Task inputs
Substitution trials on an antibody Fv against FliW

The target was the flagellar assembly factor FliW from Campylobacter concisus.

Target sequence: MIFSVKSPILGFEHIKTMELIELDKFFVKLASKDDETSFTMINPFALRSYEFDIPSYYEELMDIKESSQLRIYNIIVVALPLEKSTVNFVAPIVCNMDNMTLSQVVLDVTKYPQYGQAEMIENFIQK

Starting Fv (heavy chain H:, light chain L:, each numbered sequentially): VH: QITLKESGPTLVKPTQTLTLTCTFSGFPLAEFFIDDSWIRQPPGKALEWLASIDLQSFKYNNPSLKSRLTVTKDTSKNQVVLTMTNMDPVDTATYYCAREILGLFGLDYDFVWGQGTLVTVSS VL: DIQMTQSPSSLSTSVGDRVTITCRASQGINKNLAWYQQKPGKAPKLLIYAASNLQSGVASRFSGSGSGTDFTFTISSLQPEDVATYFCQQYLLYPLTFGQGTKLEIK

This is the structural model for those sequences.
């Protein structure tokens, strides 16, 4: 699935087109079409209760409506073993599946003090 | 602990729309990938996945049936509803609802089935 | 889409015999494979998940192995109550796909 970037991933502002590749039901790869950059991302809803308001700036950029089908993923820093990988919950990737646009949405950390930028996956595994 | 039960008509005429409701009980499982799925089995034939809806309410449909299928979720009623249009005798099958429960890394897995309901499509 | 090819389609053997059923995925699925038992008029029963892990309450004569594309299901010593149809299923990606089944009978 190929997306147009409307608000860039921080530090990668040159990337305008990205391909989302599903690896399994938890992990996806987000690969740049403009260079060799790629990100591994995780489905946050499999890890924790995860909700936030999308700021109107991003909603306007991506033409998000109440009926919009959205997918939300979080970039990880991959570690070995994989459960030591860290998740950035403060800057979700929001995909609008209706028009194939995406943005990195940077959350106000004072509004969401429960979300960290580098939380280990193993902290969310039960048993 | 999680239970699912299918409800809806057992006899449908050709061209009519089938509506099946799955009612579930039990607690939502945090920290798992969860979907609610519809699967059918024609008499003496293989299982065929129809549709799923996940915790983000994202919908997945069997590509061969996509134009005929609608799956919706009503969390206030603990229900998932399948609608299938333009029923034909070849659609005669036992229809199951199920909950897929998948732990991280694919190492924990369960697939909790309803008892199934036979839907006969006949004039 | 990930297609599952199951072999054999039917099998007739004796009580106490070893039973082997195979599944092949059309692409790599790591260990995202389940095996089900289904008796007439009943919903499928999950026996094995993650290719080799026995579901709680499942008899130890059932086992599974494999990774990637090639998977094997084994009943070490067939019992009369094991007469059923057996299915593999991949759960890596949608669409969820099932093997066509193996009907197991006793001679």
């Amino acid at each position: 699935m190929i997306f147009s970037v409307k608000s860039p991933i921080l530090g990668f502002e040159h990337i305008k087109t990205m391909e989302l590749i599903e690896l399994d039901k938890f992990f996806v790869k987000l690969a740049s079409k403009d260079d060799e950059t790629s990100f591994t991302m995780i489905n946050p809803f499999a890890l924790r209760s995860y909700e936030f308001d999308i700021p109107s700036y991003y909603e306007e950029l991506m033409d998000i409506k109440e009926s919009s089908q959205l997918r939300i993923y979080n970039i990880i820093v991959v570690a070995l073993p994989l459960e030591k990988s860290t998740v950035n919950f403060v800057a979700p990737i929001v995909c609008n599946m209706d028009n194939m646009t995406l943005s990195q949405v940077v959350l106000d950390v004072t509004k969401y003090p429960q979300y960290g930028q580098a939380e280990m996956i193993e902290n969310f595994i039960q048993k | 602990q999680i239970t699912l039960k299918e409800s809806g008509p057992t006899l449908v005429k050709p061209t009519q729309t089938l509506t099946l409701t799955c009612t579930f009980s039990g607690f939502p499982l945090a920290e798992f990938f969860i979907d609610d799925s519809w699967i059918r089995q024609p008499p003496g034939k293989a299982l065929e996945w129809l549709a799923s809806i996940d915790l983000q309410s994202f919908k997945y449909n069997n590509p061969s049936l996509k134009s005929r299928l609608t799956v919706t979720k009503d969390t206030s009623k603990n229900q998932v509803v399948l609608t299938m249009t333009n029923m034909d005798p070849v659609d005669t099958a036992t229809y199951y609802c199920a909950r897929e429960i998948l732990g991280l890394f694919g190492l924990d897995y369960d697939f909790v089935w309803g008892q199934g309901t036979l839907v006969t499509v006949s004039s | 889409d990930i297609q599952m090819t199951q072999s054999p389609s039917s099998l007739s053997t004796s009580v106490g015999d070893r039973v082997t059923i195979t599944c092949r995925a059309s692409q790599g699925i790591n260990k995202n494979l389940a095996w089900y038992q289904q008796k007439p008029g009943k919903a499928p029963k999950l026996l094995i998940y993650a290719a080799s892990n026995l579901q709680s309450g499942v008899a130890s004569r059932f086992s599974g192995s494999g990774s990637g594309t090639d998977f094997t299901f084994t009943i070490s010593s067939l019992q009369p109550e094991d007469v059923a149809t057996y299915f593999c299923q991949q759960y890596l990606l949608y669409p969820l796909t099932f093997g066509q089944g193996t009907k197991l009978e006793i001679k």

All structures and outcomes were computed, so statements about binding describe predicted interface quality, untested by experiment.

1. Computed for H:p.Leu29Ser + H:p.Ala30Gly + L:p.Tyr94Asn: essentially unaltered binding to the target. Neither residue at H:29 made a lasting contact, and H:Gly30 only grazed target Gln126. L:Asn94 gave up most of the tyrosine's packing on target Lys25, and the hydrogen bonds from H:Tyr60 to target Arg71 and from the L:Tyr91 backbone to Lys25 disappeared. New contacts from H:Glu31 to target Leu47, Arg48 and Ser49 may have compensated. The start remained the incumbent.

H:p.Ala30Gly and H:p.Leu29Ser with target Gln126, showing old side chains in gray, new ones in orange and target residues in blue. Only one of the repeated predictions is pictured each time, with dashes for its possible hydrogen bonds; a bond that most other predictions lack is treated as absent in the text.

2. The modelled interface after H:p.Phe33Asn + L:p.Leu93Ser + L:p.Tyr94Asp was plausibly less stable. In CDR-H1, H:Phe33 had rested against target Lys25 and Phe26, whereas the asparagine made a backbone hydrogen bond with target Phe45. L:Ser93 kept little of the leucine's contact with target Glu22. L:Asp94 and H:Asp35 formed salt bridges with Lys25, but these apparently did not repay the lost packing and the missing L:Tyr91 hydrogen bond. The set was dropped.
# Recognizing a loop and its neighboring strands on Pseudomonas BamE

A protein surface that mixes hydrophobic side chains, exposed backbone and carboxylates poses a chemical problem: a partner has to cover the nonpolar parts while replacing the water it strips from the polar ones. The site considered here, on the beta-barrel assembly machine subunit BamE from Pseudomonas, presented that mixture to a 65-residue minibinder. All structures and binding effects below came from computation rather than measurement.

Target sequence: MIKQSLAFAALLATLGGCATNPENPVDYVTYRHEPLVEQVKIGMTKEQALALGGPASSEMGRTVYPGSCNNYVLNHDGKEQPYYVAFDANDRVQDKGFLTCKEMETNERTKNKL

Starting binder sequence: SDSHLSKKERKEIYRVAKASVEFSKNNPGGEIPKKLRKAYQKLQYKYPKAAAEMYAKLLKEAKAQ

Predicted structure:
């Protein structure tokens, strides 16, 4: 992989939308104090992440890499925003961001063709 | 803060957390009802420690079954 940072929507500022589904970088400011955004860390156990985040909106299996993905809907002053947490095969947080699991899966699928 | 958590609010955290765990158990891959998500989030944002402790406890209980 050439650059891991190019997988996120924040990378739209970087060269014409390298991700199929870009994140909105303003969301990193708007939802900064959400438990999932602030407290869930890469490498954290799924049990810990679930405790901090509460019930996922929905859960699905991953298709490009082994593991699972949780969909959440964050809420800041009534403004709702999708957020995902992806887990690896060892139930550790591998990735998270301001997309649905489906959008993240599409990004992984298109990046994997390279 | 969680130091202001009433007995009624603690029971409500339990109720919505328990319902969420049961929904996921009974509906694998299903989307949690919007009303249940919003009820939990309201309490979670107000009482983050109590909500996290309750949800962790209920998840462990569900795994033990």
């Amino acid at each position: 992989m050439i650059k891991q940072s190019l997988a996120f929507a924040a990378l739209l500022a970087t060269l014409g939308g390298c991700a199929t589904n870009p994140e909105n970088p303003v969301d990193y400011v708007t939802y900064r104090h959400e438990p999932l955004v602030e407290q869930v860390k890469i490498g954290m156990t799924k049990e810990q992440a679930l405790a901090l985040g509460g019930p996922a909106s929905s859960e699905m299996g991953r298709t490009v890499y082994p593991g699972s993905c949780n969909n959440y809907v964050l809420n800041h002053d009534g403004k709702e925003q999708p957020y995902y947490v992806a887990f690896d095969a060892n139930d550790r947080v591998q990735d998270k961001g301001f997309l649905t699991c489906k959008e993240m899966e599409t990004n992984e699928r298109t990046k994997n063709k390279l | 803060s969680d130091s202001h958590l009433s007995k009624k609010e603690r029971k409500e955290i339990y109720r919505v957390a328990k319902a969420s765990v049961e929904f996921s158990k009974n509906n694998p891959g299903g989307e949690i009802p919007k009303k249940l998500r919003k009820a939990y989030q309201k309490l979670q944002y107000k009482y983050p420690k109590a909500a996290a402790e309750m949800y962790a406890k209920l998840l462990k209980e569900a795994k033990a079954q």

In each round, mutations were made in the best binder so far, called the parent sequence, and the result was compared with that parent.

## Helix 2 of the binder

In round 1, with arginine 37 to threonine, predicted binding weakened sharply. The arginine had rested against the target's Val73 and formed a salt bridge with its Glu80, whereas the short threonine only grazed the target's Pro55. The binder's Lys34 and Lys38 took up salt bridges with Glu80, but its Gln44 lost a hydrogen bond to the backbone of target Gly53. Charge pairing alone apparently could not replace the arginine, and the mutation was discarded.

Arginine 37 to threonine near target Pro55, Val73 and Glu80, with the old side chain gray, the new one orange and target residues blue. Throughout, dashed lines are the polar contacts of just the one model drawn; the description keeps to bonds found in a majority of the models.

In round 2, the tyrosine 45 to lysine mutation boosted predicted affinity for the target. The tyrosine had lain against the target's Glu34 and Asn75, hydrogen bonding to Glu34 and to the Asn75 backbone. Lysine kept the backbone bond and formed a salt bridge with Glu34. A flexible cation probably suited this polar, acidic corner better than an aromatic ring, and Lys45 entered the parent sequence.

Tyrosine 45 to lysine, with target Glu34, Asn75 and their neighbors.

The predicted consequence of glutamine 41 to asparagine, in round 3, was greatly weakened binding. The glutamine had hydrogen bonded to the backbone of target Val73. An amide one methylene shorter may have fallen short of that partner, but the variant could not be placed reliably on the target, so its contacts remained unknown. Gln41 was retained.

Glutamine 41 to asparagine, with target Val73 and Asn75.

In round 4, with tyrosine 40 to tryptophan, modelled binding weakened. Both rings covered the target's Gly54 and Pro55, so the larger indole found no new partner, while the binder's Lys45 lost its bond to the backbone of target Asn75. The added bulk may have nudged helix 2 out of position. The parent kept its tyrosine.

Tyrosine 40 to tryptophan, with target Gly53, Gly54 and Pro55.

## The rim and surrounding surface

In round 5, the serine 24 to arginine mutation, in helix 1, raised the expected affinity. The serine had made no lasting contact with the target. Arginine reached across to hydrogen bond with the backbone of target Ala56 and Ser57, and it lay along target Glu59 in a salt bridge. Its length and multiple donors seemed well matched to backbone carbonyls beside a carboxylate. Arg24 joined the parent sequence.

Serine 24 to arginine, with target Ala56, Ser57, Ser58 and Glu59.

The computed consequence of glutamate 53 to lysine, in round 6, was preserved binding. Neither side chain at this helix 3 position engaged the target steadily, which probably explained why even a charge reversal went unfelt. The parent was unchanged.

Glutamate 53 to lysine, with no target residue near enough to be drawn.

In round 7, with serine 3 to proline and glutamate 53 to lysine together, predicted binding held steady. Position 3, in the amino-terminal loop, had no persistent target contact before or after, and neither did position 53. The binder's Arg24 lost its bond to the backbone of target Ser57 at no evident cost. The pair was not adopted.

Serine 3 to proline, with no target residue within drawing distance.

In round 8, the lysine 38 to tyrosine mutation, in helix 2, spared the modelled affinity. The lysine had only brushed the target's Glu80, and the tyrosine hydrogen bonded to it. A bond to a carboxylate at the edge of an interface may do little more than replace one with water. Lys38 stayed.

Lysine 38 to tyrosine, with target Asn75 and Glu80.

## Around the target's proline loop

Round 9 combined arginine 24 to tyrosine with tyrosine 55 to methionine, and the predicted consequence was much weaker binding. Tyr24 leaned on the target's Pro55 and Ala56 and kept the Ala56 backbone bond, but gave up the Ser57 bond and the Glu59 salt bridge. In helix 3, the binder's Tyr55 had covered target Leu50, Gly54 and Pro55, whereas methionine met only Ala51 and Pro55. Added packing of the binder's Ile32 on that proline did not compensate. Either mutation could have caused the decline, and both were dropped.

Exercise directions
The lines to show are those in the data above that include "Starting".

Task response
Starting Fv (heavy chain H:, light chain L:, each numbered sequentially): VH: QITLKESGPTLVKPTQTLTLTCTFSGFPLAEFFIDDSWIRQPPGKALEWLASIDLQSFKYNNPSLKSRLTVTKDTSKNQVVLTMTNMDPVDTATYYCAREILGLFGLDYDFVWGQGTLVTVSS VL: DIQMTQSPSSLSTSVGDRVTITCRASQGINKNLAWYQQKPGKAPKLLIYAASNLQSGVASRFSGSGSGTDFTFTISSLQPEDVATYFCQQYLLYPLTFGQGTKLEIK
Starting binder sequence: SDSHLSKKERKEIYRVAKASVEFSKNNPGGEIPKKLRKAYQKLQYKYPKAAAEMYAKLLKEAKAQ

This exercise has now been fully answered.